Close, but no cigar. See, this unit ticks most right boxes, and that 10 GigE is really what this NAS is all about. Unfortunately, you'll achieve just over 5 Gbps of throughput, 675 MB/sec is the top read/write performance. Now certainly that's not slow at all, but it is half the throughput. Likely it is SoC related or lacking PCIe Lanes for the NICs.
Despite that fact; the TerraMaster F5-422 5-Bay 10GbE is a NAS that leaves us with overall positive feelings. You get quite a lot for the money. The software suite perhaps remains a little on the shy side. A bit of a miss is support for an NVMe SSD unit(s), at 10 GigE we really would like something faster inside the NAS other than slow HDDs and SATA3 SSDs. Times are shifting, and NVMe is the future (and is getting cheaper as well). The F5-422 offers SSD caching, albeit at the expense of a drive bay, which will reduce storage capacity.
When we wrote this evaluation, the TerraMaster F5-422 was available for $569, which was roughly $100 less expensive than the other solutions we studied. In terms of the cost of entry into the 5-Bay 10GbE market, TerraMaster is offering extremely competitive pricing. Its capabilities are sufficient to suit a wide range of requirements. We like the fact that we can add another 4 GB of RAM (up to 8GB). Overall the performance was good, my choice in SATA3 SSDs was a bit poor, and that showed in the write results, however, the throughput on reads are close to 675 MB/sec. All things considered, the TerraMaster F5-422 NAS offers good value for the money. If you are seeking to purchase your first NAS, but want to make sure that you receive the most features for the least amount of money, you would be hard-pressed to find a better option than the TerraMaster F5-422 at this time.
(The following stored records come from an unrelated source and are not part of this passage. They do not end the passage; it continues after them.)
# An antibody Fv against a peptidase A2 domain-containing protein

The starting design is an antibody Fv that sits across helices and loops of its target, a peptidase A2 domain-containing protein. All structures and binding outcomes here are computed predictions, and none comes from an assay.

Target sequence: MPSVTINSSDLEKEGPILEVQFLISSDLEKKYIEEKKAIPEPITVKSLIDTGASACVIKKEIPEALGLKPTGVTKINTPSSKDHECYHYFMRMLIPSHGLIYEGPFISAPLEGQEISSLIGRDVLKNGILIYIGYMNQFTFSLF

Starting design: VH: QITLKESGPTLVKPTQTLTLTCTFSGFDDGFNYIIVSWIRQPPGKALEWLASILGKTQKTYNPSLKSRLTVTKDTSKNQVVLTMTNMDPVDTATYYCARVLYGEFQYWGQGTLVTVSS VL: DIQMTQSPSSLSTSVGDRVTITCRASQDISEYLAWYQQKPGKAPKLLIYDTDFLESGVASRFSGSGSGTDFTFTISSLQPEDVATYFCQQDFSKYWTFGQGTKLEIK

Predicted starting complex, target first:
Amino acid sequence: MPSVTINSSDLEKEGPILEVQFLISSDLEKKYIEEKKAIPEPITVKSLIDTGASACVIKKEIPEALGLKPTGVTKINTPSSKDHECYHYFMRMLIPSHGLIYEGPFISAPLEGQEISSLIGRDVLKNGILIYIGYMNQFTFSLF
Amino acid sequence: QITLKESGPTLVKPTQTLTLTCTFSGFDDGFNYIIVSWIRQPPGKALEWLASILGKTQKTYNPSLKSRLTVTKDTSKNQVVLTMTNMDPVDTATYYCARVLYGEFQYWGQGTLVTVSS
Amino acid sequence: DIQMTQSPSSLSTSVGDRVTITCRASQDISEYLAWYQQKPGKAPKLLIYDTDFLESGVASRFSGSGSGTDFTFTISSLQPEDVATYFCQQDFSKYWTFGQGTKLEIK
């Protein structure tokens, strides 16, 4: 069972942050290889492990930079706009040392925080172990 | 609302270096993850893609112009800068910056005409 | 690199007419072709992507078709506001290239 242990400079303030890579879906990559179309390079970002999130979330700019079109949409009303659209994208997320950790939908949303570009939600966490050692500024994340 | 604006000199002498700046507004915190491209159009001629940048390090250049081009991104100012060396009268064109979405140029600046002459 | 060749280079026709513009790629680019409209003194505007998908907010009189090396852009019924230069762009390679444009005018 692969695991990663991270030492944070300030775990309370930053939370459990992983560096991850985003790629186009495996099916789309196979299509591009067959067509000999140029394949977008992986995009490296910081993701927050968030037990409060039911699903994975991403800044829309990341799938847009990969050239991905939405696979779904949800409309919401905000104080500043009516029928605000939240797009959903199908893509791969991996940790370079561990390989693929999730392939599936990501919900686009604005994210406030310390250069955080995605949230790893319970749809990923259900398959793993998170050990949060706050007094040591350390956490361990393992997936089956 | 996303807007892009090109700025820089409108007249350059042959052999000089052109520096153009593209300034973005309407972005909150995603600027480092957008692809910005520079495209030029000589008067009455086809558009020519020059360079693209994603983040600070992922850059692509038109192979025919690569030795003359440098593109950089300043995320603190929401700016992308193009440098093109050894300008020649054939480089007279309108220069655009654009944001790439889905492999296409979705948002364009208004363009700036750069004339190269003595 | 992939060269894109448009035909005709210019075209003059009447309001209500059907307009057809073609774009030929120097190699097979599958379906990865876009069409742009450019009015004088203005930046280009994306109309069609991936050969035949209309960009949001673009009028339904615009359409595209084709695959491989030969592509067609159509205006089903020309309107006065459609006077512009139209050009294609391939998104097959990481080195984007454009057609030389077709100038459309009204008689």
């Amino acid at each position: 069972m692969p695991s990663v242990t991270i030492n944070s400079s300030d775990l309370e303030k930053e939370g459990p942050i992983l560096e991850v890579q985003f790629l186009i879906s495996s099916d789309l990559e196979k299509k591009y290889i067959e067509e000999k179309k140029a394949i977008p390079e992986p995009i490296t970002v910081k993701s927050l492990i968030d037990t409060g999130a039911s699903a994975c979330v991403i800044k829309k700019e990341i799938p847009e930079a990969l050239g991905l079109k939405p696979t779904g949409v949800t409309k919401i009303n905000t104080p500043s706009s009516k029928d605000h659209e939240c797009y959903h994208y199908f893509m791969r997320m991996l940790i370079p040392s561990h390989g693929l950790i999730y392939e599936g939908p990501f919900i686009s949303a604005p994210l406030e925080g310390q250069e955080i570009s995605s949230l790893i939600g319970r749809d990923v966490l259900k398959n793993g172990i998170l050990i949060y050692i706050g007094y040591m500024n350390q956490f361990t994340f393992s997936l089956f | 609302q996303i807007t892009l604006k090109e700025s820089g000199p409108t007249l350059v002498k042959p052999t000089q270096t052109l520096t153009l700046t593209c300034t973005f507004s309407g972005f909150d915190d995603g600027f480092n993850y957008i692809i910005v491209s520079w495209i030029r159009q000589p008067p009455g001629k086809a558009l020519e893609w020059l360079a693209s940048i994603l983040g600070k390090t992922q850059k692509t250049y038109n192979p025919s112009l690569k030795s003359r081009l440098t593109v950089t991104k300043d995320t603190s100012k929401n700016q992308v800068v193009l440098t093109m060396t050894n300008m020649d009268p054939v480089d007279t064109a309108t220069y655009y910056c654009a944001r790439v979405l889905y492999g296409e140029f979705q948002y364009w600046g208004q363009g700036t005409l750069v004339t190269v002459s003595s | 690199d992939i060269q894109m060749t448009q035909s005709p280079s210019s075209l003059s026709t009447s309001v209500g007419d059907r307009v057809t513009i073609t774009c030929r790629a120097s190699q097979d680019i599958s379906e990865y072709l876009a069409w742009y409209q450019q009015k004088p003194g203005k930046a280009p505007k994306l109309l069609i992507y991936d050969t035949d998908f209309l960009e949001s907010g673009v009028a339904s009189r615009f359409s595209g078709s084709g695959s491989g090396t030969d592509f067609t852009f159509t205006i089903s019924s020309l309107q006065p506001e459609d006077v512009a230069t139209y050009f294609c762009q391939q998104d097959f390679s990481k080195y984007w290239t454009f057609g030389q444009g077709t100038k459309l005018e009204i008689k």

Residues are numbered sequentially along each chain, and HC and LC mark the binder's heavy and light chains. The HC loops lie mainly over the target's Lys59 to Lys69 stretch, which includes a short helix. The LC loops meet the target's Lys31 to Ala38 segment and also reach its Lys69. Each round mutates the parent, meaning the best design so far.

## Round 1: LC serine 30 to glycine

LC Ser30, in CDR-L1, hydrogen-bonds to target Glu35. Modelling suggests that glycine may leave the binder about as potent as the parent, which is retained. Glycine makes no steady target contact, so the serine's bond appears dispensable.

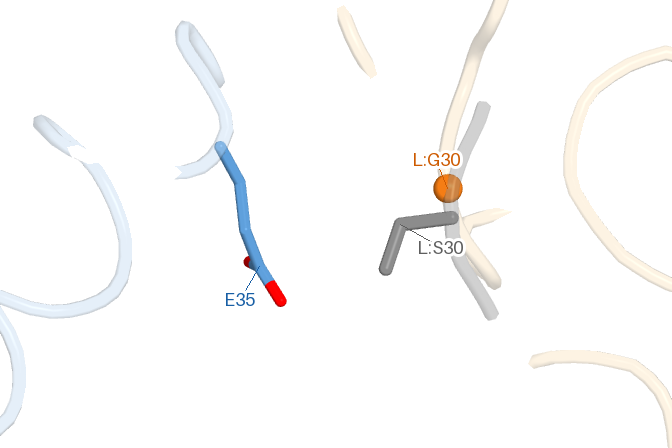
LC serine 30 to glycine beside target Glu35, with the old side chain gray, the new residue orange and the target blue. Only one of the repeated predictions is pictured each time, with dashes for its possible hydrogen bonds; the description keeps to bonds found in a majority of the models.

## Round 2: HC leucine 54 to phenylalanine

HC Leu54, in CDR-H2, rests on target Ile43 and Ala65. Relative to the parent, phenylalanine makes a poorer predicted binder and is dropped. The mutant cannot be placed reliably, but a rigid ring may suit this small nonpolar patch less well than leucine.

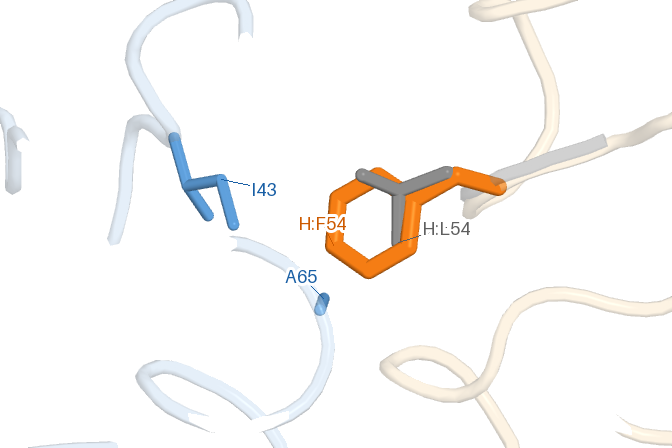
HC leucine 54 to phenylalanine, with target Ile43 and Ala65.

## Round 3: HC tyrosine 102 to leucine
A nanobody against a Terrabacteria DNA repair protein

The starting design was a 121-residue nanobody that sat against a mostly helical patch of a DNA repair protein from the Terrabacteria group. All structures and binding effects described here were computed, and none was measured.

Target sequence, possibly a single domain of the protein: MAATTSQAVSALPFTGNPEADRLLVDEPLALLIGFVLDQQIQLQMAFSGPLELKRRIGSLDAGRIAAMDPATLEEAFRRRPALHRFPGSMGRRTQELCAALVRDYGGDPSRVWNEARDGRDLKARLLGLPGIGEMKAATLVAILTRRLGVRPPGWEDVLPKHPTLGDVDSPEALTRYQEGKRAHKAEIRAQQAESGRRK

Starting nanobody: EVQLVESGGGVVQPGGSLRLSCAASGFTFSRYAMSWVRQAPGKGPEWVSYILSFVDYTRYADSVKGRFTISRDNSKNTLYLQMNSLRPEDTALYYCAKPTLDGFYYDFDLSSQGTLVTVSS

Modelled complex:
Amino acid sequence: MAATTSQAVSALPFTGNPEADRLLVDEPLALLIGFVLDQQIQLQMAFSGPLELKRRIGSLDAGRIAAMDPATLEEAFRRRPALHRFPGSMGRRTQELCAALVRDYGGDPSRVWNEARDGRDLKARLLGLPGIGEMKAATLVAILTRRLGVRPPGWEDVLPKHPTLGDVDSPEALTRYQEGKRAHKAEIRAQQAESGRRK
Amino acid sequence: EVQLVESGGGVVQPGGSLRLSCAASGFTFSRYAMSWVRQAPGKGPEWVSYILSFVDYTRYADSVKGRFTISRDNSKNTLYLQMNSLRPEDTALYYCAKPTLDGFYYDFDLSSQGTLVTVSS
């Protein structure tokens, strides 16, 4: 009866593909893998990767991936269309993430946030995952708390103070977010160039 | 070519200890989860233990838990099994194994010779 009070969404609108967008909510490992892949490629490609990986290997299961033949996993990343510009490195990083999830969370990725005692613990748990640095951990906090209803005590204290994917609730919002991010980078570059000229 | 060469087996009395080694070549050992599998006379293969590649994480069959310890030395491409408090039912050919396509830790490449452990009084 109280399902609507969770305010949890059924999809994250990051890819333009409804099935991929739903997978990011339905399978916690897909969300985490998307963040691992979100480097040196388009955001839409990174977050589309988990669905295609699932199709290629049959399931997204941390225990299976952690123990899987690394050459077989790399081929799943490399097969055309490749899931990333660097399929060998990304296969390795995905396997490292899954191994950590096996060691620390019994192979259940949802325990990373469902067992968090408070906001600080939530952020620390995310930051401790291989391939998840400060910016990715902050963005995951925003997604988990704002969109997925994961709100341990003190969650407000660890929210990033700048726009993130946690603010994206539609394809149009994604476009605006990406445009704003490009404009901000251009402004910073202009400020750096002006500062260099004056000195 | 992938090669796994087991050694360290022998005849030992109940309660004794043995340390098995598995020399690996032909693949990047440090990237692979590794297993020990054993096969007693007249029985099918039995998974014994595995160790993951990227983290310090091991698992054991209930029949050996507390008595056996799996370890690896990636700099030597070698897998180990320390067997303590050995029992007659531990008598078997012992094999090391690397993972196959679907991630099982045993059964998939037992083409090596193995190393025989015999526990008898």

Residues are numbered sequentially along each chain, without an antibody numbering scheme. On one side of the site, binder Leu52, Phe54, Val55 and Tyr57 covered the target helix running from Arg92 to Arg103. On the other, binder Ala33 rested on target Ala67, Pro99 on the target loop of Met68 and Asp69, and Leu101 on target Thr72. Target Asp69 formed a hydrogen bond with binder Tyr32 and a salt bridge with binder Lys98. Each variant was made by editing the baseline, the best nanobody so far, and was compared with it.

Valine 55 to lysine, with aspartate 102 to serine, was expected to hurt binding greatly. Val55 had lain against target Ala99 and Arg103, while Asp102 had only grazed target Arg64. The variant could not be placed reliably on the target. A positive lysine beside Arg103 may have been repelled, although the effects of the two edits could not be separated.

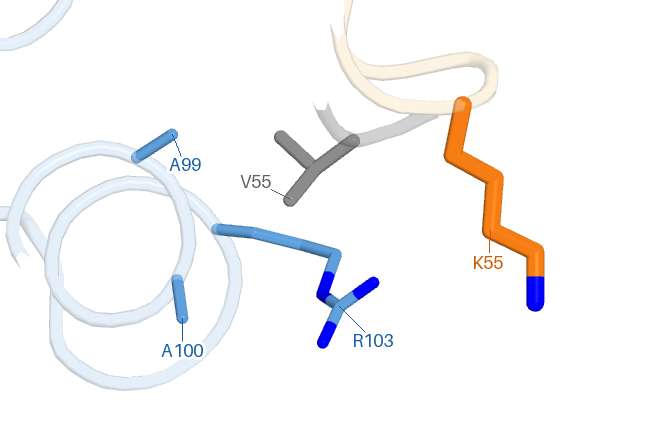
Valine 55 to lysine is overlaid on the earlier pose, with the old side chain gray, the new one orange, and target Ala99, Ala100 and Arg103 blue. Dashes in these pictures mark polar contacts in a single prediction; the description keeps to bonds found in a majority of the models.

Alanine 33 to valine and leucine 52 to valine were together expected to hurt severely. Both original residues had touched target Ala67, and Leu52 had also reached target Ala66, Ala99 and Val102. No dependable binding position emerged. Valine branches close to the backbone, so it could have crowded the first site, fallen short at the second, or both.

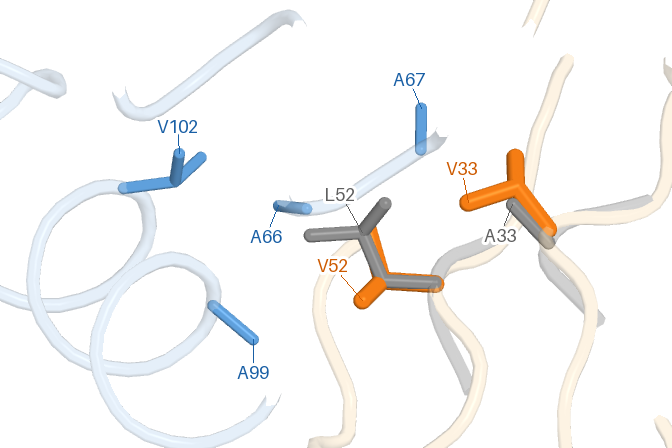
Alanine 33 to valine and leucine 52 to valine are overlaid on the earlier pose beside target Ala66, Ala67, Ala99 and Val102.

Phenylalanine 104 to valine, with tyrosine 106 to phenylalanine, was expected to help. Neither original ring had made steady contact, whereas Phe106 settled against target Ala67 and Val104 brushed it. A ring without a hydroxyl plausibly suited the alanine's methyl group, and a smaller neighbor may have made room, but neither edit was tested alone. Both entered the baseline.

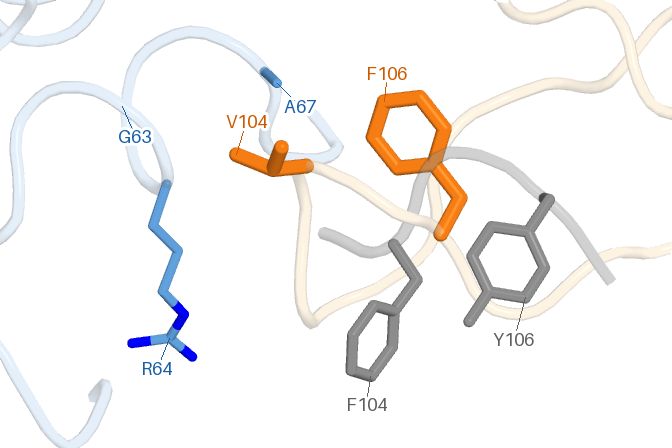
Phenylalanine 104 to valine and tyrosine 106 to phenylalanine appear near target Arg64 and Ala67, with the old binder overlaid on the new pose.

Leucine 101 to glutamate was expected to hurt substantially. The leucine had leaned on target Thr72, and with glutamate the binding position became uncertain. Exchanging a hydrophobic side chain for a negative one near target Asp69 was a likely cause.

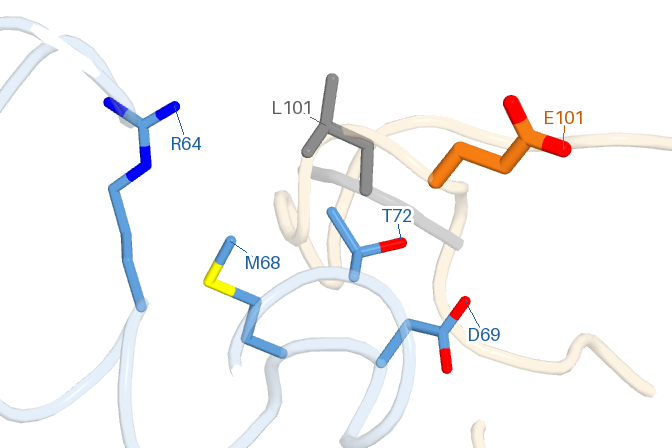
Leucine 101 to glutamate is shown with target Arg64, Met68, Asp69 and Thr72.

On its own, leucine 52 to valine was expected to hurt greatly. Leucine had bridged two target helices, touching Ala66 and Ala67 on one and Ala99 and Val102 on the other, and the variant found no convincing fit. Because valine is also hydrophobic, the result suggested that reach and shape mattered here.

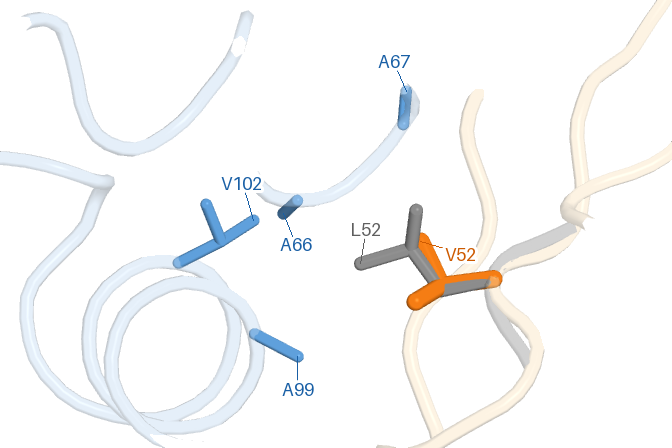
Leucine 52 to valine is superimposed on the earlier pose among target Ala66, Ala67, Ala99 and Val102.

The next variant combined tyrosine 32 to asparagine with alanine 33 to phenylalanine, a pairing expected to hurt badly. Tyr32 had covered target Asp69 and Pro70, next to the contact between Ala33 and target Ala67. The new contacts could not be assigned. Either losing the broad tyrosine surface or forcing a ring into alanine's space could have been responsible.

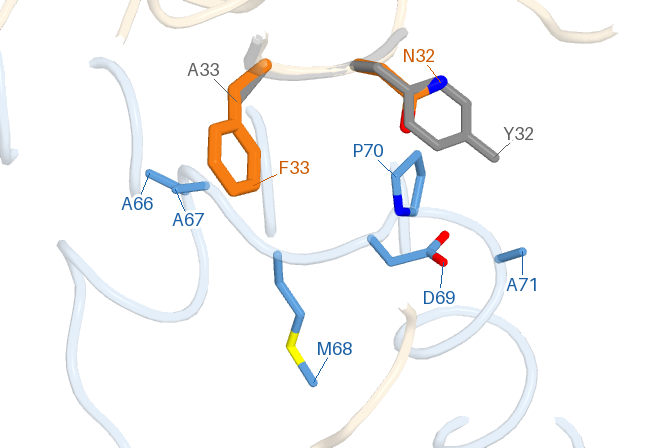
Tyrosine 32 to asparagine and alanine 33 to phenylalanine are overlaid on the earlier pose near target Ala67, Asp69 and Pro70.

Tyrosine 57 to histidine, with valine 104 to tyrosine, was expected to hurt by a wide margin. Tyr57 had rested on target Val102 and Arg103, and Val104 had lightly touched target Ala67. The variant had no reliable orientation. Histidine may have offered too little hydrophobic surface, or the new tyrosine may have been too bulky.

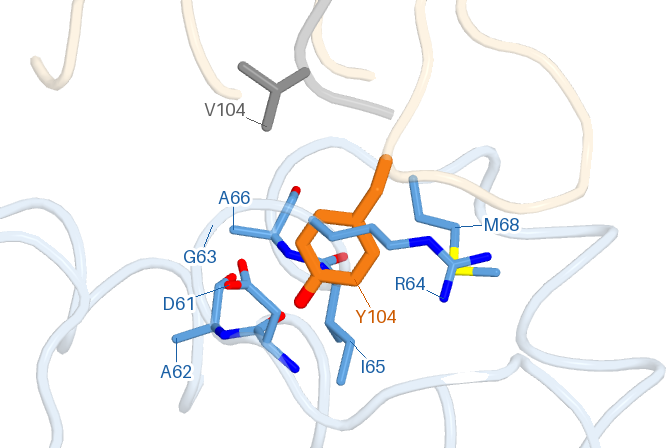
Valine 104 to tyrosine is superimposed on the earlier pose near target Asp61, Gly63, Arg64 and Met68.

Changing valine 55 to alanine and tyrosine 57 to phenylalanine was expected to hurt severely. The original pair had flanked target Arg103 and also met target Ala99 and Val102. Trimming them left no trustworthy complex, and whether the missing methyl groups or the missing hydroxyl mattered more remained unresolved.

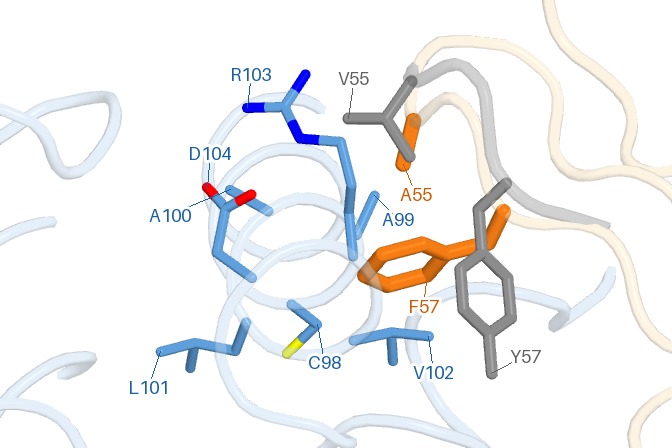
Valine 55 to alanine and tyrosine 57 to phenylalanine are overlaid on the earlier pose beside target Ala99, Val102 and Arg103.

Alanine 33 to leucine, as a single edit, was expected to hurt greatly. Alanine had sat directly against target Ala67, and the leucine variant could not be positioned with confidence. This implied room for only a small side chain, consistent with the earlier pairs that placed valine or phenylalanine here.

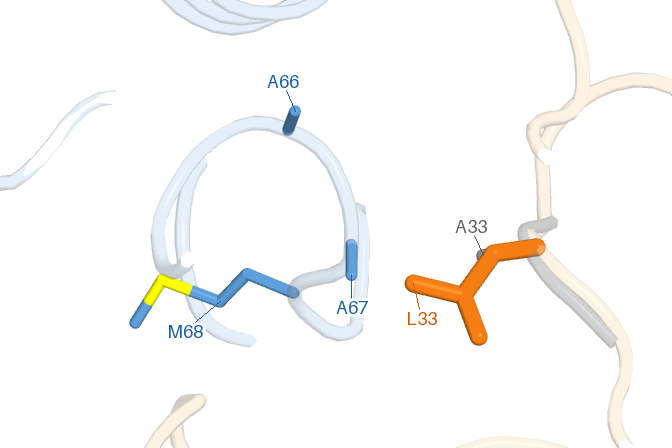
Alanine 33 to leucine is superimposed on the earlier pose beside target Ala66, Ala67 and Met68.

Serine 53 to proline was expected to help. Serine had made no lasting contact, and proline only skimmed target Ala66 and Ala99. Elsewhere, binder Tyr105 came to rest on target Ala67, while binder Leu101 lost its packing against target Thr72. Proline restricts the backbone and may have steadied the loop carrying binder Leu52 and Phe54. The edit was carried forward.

Having said that, there is no disputing that some cost-cutting measures have been implemented, as seen by the HDMI status-only connector, the lack of a USB Copy Button on the device, and soldered RAM. Next to that, you need to forfeit a slot for SSD caching and the unit lacks NVMe support. All trivial at best though. With hardware at this price point that still offers 10GigE the TerraMaster F5-422 serves as an excellent midpoint for users looking to take their first steps into the world of network-attached storage while also maintaining higher speeds going forward. In addition to supporting hardware encryption for stored files and 4K video transcoding for media files, the CPU also has other features that are beneficial to both professionals and home users. RAID remains a great feature, especially when combined with an extra hot-spare spare drive that can be configured with a 5-bay NAS. With its snapshot technology, the Btrfs file system comes in handy in situations you need quickly recovering, as well. Another thing to note is that TerraMaster is constantly improving the operating system, as evidenced by the recent release of yet another significant update. While the NAS cannot fill that 10 GigE throughput it still is among the fastest units we have tested to date priced very reasonably. Recommended for sure.